The SO answer about Qt threads is quite handy to remind yourself of details (note however that it uses old-style connections -- you have to translate C++ connect( sender, SIGNAL(sig), receiver, SLOT(slot)); to PyQt5 sender.sig.connect(receiver.slot)).

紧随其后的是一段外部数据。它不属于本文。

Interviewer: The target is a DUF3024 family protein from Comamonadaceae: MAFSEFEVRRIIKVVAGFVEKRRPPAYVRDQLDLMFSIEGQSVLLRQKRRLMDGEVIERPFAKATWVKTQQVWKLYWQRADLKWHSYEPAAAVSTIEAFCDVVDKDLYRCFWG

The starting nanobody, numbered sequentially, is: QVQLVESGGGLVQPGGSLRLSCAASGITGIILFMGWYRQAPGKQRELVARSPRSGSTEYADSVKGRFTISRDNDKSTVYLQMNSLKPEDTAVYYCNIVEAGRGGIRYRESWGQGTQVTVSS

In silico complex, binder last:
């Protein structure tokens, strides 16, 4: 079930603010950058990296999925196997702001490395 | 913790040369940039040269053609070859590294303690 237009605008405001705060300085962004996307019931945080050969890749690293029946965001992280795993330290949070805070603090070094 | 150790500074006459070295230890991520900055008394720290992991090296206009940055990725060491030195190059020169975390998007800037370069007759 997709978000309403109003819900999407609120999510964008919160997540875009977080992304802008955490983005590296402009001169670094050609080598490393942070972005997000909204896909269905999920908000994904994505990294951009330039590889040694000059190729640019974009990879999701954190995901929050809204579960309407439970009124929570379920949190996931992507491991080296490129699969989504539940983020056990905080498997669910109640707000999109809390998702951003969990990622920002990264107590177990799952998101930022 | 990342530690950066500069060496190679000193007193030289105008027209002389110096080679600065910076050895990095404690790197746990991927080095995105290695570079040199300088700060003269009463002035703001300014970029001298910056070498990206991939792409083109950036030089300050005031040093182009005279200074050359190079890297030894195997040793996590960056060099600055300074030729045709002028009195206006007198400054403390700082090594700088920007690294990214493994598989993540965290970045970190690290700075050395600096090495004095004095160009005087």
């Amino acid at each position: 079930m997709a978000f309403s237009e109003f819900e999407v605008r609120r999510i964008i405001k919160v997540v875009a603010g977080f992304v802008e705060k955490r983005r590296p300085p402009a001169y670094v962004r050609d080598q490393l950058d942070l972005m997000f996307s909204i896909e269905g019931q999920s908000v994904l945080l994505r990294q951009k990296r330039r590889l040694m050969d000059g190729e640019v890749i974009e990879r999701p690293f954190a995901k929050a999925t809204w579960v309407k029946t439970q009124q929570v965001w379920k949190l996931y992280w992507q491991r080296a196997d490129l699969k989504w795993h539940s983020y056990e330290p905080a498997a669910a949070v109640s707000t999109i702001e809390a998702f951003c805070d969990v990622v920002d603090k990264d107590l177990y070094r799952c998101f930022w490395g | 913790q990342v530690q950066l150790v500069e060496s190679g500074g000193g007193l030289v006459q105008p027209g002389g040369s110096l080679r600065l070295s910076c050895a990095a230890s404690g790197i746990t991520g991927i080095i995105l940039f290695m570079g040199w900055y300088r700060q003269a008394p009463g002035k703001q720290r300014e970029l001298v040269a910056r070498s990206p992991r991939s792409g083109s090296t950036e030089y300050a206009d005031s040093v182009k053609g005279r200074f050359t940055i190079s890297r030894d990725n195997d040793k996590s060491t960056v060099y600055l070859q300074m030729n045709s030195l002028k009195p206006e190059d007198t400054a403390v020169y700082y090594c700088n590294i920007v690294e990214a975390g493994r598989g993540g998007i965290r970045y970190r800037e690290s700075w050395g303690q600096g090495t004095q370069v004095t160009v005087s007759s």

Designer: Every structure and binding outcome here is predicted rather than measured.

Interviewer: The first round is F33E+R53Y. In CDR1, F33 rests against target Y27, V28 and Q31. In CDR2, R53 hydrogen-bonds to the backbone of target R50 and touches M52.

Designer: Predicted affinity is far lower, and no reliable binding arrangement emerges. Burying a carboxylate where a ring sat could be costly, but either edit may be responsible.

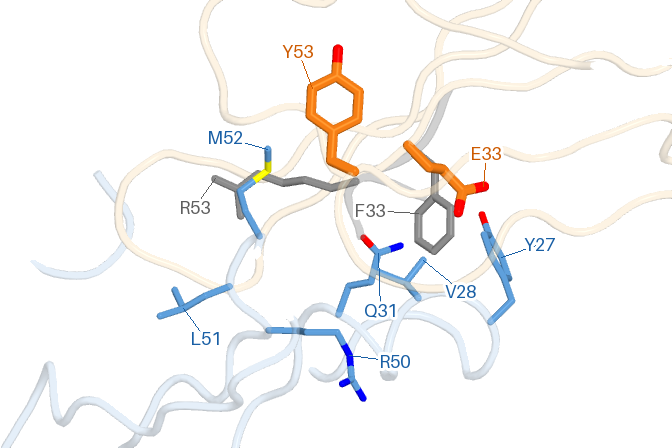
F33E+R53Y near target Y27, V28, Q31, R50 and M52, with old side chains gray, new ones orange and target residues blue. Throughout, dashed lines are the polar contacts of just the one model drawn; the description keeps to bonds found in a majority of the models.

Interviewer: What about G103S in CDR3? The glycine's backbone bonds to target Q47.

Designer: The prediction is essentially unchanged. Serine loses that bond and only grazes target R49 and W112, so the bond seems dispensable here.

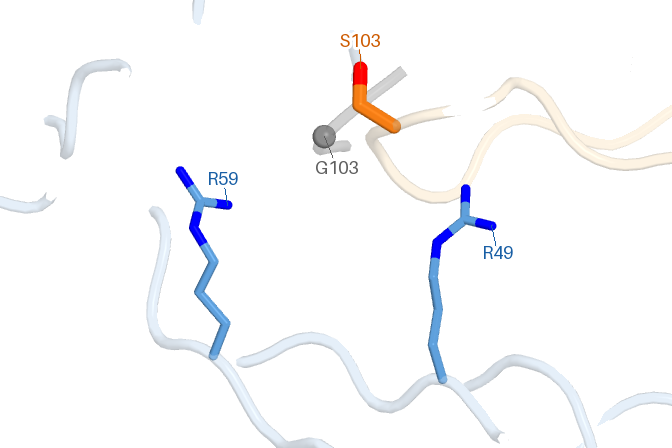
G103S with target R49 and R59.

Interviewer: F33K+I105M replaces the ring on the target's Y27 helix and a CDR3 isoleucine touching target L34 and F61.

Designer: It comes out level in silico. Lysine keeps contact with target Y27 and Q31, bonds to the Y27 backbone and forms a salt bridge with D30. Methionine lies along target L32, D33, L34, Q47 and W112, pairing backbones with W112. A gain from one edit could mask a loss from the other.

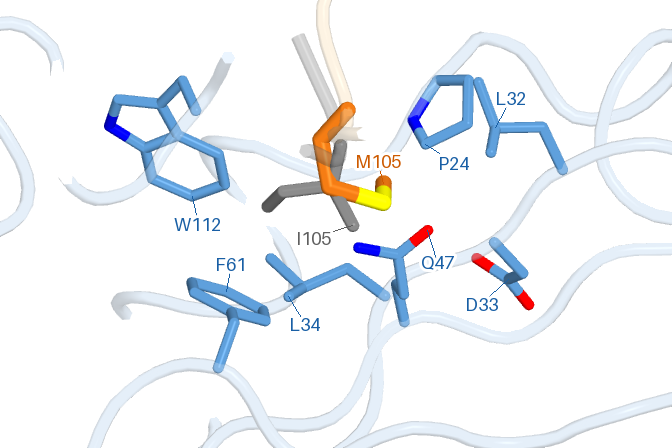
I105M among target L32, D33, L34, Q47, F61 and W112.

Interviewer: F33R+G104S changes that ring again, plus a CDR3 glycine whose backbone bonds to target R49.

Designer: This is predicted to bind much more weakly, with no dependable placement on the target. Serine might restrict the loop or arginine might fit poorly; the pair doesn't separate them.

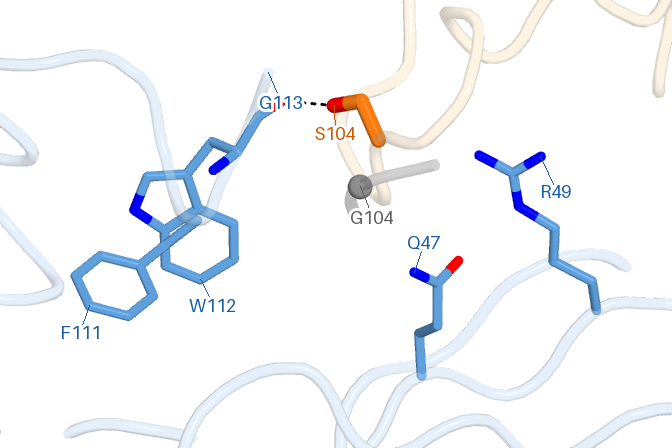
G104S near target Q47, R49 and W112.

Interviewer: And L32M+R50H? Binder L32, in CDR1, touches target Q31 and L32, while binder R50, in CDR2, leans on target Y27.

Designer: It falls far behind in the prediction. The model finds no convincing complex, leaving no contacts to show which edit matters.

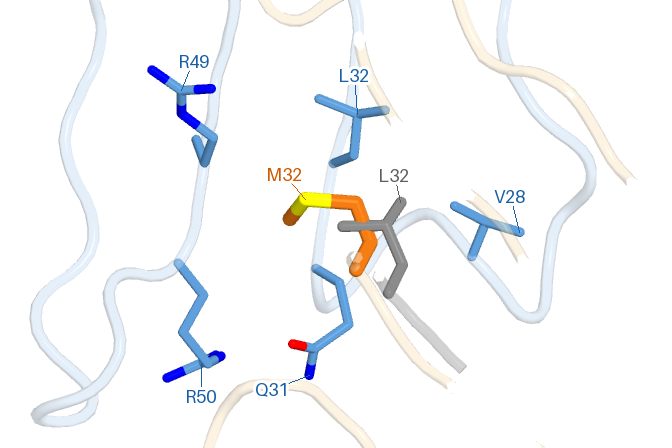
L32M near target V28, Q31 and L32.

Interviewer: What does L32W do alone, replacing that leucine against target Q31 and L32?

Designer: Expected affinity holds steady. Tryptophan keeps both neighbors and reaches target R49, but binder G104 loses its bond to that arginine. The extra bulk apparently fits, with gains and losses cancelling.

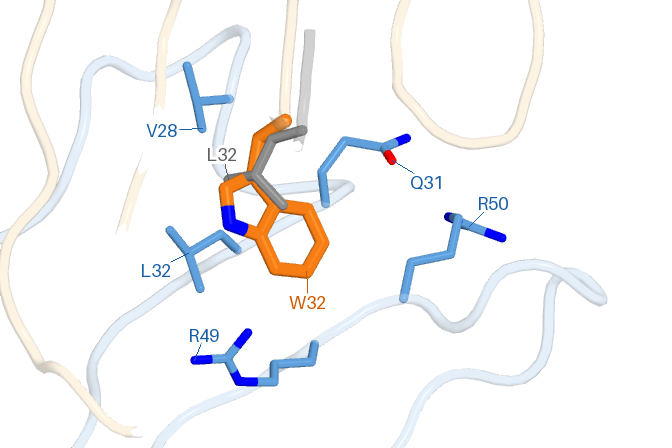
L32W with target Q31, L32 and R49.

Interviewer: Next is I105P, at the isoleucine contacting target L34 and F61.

关于Qt线程的SO答案可以很方便地提醒您详细信息(但是要注意它使用老式的连接——您必须转换c++连接(发送方、信号(sig)、接收方、插槽(槽)));对PyQt5 sender.sig.connect(receiver.slot))。

0  

Sorry for late answer but it is a technique that can solve similar problems.

很抱歉，这是一个可以解决类似问题的技术。

The problem is clear. The GUI freezes because its thread has to do another job. An abstracted(from the PyQt point) solution is given below:

这个问题是显而易见的。GUI冻结是因为它的线程必须做另一项工作。一个抽象的(从PyQt点)解决方案给出如下:

1. Create a class inheriting from threading.Thread which will be the worker.
2. 创建从线程继承的类。线程将是工作人员。
3. Pass to the constructor a queue(queue.Queue) as a means of communication.
4. 将队列(queue. queue)作为通信手段传递给构造函数。
5. You can start the worker thread from the GUI thread and pass messages by using the queue.
6. 您可以从GUI线程启动工作线程，并通过使用队列传递消息。
7. To make the GUI thread read the messages, create a QTimer with interval of your choice and register a callback function. In the callback function read the queue.
8. 要使GUI线程读取消息，可以使用您选择的间隔创建一个QTimer，并注册一个回调函数。在回调函数中读取队列。

Example Code:

示例代码:

class Worker(threading.Thread):

    def __init__(self, queue):
        super().init()
        self.queue = queue

    def run(self):
         # Your code that uses self.queue.put(object)

class Gui:

    def __init__(self):
        self.timer = Qtimer()
        self.timer.setInterval(milliseconds)
        self.timer.timeout.connect(self.read_data)


    def start_worker(self):
        self.queue = queue.Queue()

        thr = Worker(self.queue)

        thr.start()


    def read_data(self):
        data = self.queue.get()

self.timer.timeout.connect registers the callback function.

self.timer.timeout。connect注册回调函数。